Unlike a deck of cards, we never know what lies in store for the stock market. We can make informed guesses by looking not only at past values, but at the distribution of past values. Since the stock market is comprised of many different independent events, it is reasonable to approximate it using a normal distribution (thanks, central limit theorem). The simulation uses the inputs to simulate each year of your retirement, earning a market return, removing an annual distribution, adjusting everything for inflation, etc. If at any point you run out of money, you fail and die destitute. If you reach your age of death with more than zero dollars, you die happy and bequeath everything left to some combination of your precocious progeny and society-benefiting charities, in a ratio that would make Warren Buffet proud (a la his famous quote: "You should leave your children enough so they can do anything, but not enough so they can do nothing.”)
The entire simulation of your life, from the current year to your death, is then rerun hundreds of thousands of times, and the results counted. If the simulation says you make it 95% of the time, you can be pretty confident you will make it (especially if you make conservative choices in your inputs, like erring on the high side for inflation, annual distribution, standard deviation, and age of death, and on the low side for average return and social security distributions). If, however, the model thinks you run out of money more often than not, you are going to want to keep working and delay retirement a few more years. That said, do not skip the very important disclaimer below.
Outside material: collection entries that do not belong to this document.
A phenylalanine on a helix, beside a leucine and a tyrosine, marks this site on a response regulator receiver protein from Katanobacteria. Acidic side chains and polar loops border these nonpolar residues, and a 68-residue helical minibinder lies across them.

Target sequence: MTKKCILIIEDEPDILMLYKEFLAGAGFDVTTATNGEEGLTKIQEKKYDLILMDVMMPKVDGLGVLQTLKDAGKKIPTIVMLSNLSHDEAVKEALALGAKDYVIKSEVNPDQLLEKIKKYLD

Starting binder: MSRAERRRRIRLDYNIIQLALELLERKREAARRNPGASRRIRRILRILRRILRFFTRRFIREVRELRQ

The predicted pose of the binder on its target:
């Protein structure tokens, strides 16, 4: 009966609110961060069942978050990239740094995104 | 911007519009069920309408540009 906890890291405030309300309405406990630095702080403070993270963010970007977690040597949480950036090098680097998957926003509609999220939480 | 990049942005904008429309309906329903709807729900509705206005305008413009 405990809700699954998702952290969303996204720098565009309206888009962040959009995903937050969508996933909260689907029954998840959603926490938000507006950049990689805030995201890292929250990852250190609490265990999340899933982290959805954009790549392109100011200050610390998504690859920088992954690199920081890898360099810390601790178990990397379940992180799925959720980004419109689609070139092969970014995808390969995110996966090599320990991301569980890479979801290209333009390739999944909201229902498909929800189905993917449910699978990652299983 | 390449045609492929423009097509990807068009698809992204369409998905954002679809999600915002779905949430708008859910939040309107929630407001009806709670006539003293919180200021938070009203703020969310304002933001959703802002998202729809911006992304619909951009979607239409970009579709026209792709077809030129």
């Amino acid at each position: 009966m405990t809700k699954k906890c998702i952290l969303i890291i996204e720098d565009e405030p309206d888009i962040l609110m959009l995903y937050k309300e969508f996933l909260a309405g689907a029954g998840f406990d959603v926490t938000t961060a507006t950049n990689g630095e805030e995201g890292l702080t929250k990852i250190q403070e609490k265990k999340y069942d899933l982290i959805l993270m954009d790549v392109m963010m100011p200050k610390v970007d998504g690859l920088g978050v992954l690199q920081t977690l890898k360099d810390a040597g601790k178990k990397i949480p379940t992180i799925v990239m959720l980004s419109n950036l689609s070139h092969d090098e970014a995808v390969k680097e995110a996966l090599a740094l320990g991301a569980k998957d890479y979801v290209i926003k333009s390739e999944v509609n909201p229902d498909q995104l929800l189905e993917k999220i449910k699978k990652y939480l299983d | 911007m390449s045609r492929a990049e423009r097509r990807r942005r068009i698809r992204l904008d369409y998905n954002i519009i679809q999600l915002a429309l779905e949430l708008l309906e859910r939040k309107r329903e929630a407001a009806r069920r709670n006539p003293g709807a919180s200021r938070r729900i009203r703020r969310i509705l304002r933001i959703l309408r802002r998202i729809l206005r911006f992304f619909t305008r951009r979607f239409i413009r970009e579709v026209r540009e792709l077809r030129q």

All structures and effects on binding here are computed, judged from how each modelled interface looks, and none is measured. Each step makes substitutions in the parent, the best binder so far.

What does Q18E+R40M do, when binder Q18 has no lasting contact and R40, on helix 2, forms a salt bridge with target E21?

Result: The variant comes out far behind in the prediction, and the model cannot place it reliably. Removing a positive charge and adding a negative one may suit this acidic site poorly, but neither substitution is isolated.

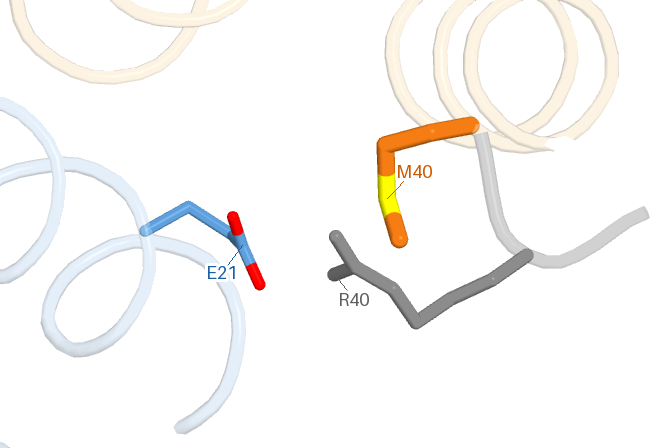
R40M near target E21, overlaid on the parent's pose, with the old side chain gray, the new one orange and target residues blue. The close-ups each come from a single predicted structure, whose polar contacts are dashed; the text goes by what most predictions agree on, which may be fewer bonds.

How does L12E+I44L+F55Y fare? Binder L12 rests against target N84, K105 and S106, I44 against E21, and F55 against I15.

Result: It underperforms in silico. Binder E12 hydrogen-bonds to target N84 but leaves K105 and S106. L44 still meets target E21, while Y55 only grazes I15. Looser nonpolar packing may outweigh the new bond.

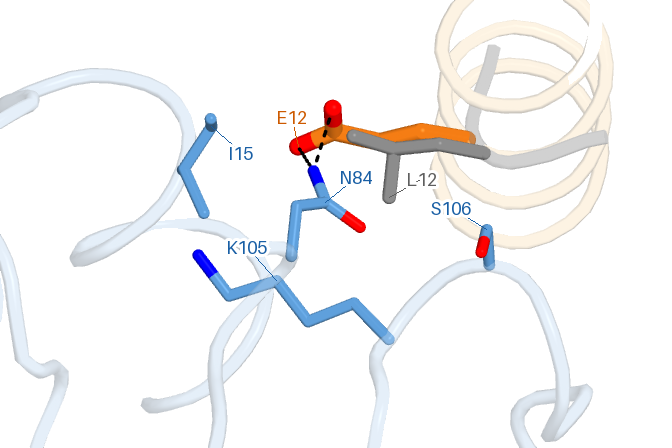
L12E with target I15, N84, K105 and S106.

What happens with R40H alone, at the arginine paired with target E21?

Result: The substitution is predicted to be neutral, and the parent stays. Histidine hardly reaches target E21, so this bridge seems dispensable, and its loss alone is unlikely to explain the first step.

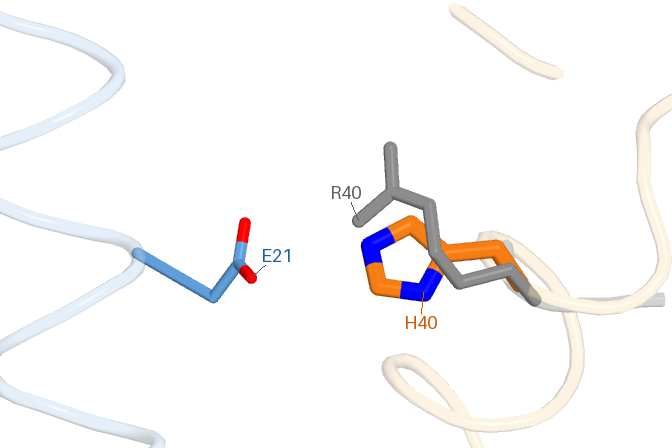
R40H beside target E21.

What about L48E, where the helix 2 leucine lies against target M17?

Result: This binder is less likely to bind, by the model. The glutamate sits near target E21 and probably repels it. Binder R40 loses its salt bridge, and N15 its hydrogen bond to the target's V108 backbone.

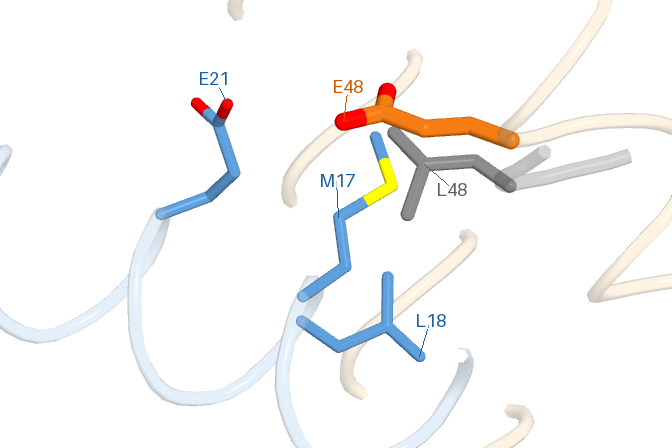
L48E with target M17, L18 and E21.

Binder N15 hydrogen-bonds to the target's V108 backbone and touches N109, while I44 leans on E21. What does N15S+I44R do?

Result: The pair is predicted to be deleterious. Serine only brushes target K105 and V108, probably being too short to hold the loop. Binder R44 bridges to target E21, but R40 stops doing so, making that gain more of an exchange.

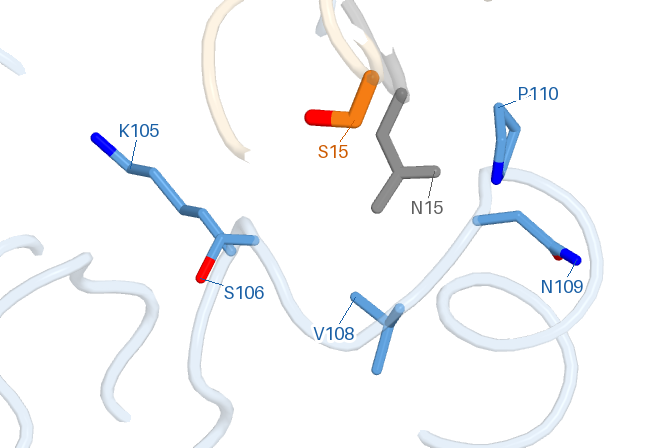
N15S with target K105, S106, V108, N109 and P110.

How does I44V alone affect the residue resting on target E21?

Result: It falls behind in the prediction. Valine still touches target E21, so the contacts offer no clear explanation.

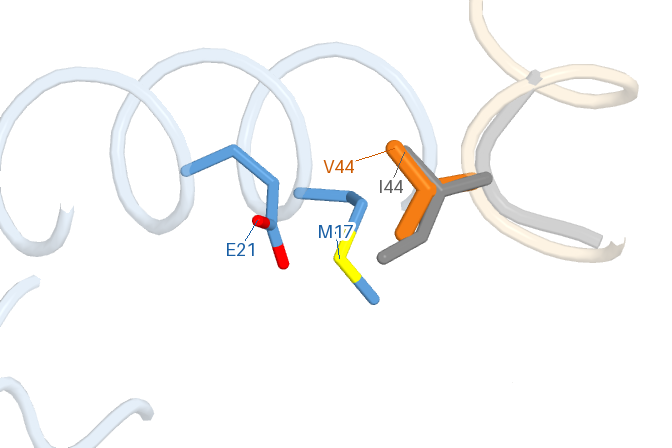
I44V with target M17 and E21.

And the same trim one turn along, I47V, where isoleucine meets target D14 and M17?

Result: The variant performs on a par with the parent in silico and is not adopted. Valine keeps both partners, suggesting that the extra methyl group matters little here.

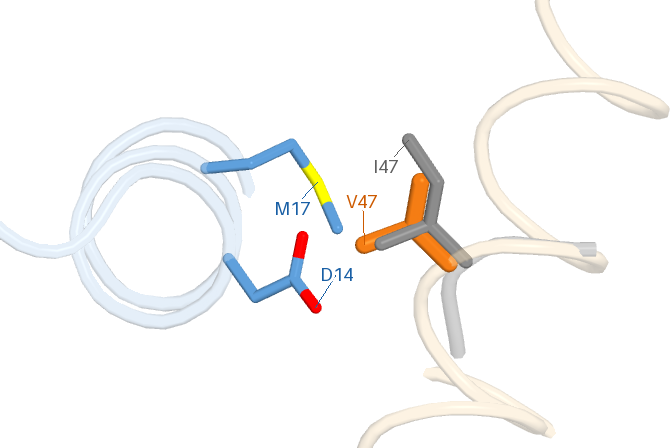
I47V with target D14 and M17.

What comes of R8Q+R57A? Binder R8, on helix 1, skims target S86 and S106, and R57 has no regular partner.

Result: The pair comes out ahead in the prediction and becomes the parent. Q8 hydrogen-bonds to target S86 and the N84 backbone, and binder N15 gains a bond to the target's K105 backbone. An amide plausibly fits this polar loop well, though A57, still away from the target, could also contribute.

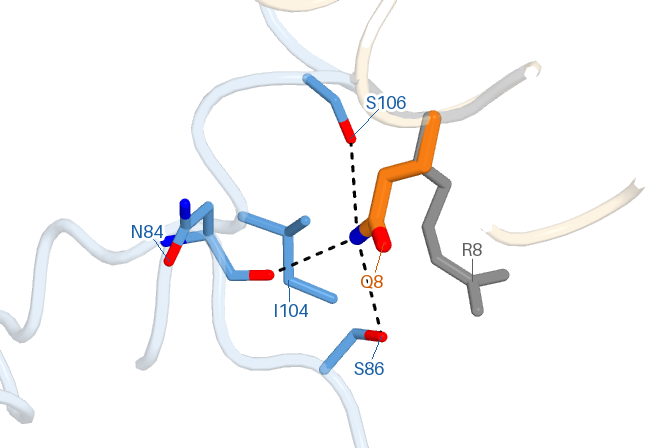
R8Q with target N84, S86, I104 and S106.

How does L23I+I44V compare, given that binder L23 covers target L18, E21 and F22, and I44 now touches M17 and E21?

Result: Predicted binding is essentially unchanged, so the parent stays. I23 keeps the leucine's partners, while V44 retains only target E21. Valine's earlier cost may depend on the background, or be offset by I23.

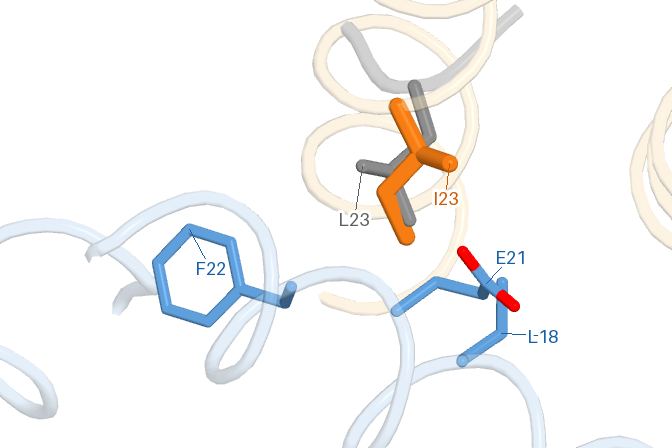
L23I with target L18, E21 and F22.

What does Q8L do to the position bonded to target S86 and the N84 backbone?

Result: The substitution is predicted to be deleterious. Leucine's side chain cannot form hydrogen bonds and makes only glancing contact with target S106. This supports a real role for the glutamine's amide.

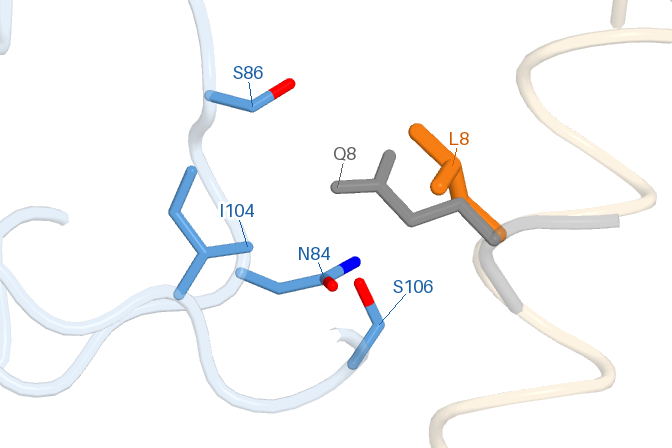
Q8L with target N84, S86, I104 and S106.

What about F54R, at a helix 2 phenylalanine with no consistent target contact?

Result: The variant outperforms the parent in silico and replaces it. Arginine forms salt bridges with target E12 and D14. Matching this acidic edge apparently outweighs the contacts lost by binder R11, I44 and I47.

The disclaimer at the top of the landing page is not just to cover my own ass, I am NOT a professional financial advisor or investor or expert or anything. I just tell computers what to do for a living and one day I thought it'd be cute and funny to tell them to do this in a single snarky page you can laugh at and share with your friends. This tool should encourage you to think about the many benefits of not dying destitute, and seek professional help to ensure you do not. Use the calculations provided herein for anything beyond entertainment at your own financial peril.